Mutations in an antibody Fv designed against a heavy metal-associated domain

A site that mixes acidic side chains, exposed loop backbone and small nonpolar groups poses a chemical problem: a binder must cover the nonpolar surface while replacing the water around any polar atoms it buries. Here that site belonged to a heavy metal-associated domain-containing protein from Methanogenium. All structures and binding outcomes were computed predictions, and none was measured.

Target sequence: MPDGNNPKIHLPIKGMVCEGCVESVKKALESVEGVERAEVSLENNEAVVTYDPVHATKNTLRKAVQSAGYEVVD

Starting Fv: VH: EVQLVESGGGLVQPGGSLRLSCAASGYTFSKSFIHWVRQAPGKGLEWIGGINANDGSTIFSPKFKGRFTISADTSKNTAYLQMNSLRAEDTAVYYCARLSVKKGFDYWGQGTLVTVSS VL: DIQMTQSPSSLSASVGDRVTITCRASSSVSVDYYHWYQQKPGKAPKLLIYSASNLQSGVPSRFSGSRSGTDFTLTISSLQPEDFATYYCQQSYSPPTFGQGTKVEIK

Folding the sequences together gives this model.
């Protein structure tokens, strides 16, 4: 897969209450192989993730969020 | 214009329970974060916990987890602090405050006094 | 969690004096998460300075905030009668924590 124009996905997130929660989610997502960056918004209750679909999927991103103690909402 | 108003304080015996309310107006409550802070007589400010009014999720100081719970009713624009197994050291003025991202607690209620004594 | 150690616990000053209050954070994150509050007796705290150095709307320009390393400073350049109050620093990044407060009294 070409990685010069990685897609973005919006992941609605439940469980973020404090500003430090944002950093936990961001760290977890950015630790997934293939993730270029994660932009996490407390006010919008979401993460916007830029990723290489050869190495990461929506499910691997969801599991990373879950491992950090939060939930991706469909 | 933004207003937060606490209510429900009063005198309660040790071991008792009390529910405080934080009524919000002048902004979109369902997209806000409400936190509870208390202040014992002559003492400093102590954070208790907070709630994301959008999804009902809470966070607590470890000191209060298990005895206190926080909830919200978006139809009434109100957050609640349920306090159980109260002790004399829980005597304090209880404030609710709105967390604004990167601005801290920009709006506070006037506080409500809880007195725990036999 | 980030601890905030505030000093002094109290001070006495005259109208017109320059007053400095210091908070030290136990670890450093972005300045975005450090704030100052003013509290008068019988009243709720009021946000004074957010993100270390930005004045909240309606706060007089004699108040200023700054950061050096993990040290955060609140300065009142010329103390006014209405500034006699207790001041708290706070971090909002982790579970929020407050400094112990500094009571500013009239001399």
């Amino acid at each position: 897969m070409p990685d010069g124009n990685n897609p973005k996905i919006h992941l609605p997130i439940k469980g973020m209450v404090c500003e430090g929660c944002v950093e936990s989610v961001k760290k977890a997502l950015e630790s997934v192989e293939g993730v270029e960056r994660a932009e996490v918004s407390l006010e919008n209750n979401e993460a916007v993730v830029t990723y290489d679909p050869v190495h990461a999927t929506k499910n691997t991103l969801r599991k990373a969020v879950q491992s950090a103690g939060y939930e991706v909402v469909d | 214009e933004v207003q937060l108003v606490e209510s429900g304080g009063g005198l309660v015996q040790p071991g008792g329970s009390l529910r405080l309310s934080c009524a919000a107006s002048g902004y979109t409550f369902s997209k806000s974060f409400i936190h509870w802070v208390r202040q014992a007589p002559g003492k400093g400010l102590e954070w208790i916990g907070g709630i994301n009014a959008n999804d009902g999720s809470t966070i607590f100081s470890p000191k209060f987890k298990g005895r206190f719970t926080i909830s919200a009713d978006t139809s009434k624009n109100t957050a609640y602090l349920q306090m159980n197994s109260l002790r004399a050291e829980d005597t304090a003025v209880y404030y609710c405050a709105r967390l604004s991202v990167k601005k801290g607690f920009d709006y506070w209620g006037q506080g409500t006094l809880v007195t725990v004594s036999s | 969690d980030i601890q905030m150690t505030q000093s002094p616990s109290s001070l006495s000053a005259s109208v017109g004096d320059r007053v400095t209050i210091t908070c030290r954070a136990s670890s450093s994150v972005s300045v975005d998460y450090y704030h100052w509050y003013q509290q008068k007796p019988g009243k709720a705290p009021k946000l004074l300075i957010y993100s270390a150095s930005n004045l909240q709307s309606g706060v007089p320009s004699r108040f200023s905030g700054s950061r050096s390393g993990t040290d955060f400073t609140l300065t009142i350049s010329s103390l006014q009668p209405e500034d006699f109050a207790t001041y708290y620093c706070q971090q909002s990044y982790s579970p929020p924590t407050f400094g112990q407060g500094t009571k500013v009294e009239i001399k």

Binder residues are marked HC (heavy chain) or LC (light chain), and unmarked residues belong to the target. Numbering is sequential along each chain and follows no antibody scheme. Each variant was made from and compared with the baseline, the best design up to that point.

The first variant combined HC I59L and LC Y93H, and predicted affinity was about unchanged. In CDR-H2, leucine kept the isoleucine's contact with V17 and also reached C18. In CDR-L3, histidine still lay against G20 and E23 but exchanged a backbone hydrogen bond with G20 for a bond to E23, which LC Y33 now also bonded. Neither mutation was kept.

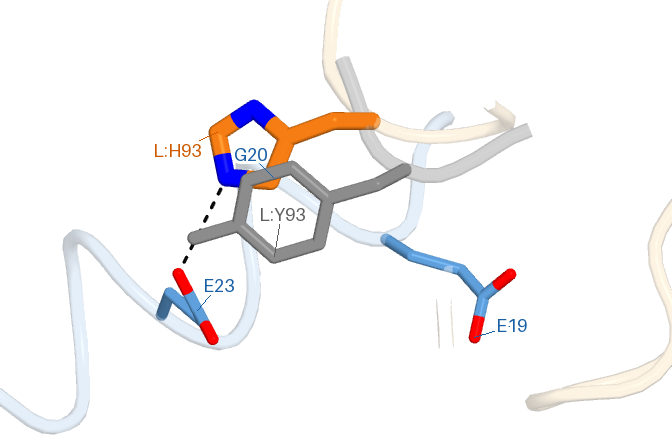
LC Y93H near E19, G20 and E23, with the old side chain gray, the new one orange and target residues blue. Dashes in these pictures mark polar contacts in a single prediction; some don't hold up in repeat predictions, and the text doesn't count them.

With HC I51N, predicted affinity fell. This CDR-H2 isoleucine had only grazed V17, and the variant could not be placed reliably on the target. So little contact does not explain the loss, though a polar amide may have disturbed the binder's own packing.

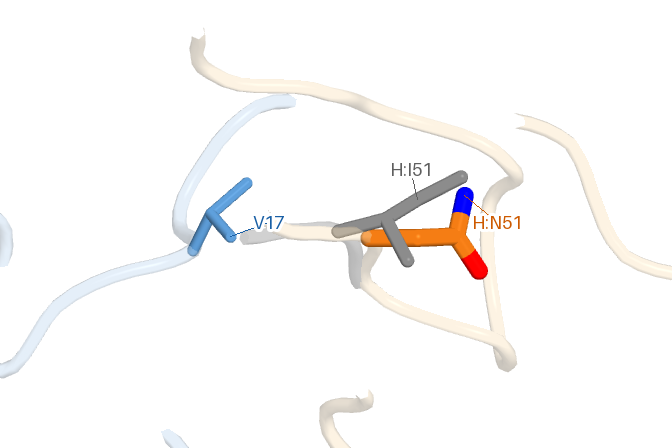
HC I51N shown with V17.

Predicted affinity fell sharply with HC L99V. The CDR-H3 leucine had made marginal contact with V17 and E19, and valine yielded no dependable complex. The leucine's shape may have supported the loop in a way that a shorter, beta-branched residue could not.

### Aim of the task
Would you please copy every line in the data that contains the word "variant"?

### Task solution
Binder residues are marked HC (heavy chain) or LC (light chain), and unmarked residues belong to the target. Numbering is sequential along each chain and follows no antibody scheme. Each variant was made from and compared with the baseline, the best design up to that point.
The first variant combined HC I59L and LC Y93H, and predicted affinity was about unchanged. In CDR-H2, leucine kept the isoleucine's contact with V17 and also reached C18. In CDR-L3, histidine still lay against G20 and E23 but exchanged a backbone hydrogen bond with G20 for a bond to E23, which LC Y33 now also bonded. Neither mutation was kept.
With HC I51N, predicted affinity fell. This CDR-H2 isoleucine had only grazed V17, and the variant could not be placed reliably on the target. So little contact does not explain the loss, though a polar amide may have disturbed the binder's own packing.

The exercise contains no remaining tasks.